Otis has been fishing strictly for bass since he was about 16 years old. He said he’s caught three 10-pounders and more 6-, 7- and 8-lb. fish than he cares to count.
“All I do is fish for bass, because I like the way they taste,” he said. “I don’t mess around with bream or anything, because they’ve got all those bones in ’em. I can cut up a bass so there’s no bones in it, just meat.”
Needless to say, Otis knew he had an exceptional fish. The first thing he did was call his wife and tell her to go get a cheap camera so he could get some snapshots. Then he took the fish to Elmo’s Bait & Tackle in Douglas to have it weighed.
“When I saw what it said on those scales, my eyes about popped out of my head,” he said. “We weighed it three times, and it came up 18-pounds, 8-ounces three times, so that’s what I’m going with.”
Then Otis went straight to the Douglas Enterprise, where he had his photograph taken for the local newspaper. After that, it was a quick trip home to clean the fish for the fryer.
“I already ate a chunk of him, and he tasted just as good as a little bass,” Otis said. “I’ve still got enough of him left for a few fillets.”
The caption with the photograph that ran in the Douglas newspaper indicates the fish was caught out of the Satilla River. Otis said he told the newspaper staff it came from the Satilla because he didn’t want to spill the beans on his fishing hole.

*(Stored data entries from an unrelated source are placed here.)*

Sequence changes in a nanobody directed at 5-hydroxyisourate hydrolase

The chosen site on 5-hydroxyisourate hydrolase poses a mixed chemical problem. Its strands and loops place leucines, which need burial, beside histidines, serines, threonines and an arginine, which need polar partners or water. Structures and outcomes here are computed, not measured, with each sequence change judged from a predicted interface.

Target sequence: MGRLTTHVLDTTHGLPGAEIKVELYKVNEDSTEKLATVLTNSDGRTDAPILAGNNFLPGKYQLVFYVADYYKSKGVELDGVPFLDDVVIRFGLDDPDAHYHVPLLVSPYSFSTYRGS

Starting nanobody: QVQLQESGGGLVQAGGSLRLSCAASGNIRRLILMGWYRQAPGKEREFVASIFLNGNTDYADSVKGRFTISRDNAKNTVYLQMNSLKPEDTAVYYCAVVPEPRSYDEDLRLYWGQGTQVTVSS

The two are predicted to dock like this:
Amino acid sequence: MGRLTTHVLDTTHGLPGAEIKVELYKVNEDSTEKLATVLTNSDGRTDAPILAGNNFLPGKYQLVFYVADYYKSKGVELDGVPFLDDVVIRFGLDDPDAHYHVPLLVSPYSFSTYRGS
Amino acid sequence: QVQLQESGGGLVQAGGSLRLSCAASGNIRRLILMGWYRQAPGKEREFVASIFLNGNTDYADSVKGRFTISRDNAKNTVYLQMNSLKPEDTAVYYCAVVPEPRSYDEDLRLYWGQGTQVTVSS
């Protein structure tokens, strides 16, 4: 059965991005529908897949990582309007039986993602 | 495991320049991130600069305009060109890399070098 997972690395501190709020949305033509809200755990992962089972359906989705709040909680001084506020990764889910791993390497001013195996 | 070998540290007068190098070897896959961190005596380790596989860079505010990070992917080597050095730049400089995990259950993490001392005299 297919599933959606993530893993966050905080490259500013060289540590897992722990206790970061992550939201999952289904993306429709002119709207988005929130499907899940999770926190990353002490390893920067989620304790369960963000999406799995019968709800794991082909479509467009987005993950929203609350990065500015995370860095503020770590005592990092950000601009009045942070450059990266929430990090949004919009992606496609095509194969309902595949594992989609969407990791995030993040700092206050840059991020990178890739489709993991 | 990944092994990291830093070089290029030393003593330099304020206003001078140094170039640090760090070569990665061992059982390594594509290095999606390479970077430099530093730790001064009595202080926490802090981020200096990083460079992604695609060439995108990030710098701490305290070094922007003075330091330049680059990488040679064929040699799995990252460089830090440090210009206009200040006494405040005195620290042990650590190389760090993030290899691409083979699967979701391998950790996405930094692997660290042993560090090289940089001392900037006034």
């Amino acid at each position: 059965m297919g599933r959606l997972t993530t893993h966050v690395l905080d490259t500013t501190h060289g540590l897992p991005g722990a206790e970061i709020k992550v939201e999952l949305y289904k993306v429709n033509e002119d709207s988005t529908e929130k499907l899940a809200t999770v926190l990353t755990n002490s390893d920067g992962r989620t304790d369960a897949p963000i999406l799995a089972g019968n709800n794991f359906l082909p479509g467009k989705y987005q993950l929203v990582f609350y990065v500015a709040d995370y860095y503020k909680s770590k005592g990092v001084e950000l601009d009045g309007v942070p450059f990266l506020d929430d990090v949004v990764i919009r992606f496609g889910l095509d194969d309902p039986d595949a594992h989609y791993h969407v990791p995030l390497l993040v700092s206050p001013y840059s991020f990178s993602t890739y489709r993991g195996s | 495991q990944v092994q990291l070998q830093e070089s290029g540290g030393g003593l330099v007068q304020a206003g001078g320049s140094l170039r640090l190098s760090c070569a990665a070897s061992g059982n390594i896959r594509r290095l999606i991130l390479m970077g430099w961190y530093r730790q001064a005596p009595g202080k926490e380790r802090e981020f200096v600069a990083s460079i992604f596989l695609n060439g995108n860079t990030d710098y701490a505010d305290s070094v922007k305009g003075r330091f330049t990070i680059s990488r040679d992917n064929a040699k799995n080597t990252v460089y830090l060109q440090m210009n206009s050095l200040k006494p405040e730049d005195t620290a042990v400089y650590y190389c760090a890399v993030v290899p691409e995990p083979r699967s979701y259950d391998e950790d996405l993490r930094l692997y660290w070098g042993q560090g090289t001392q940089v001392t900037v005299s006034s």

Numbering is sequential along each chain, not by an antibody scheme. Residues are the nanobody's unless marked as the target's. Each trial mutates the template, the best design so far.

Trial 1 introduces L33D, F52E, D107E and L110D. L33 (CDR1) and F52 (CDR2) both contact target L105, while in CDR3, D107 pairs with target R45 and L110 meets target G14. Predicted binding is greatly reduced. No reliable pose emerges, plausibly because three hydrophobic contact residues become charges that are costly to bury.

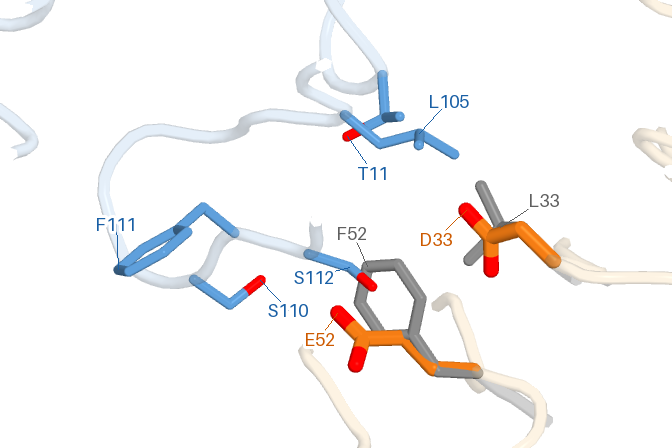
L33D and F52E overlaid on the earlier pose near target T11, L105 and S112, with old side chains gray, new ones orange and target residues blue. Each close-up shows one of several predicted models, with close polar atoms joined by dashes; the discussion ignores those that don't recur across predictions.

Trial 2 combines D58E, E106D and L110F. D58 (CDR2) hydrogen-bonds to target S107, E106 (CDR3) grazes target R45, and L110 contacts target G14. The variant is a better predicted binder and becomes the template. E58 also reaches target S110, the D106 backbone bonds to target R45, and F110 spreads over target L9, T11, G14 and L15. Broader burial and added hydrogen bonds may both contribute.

GON spoke with the owner of the pond who knew Otis had been fishing there. The owner also said the pond is not managed for large bass, but that it has produced several fish heavier than 10 pounds.
When asked why he didn’t have such a huge bass documented, Otis said he didn’t think it was worth anything more than bragging rights unless it was actually the coveted world record.
“If I had had any idea it was such a big deal, I would have gotten everything legal,” he said. “But I didn’t think it was anything if it wasn’t a world record.”
Well, without a witnessed and certified weight, the fish really can’t be documented as anything more than a huge fish for bragging rights. And there is no proof — other than a photo — to silence the skeptics. Doubtless some will have a field day downplaying Otis’ fish, but this is a fish story some might just want to believe.
And, even if his name won’t make the record books, at least Otis and his family got a few good meals out of what could have been the biggest Georgia bass caught in more than three-quarters of a century.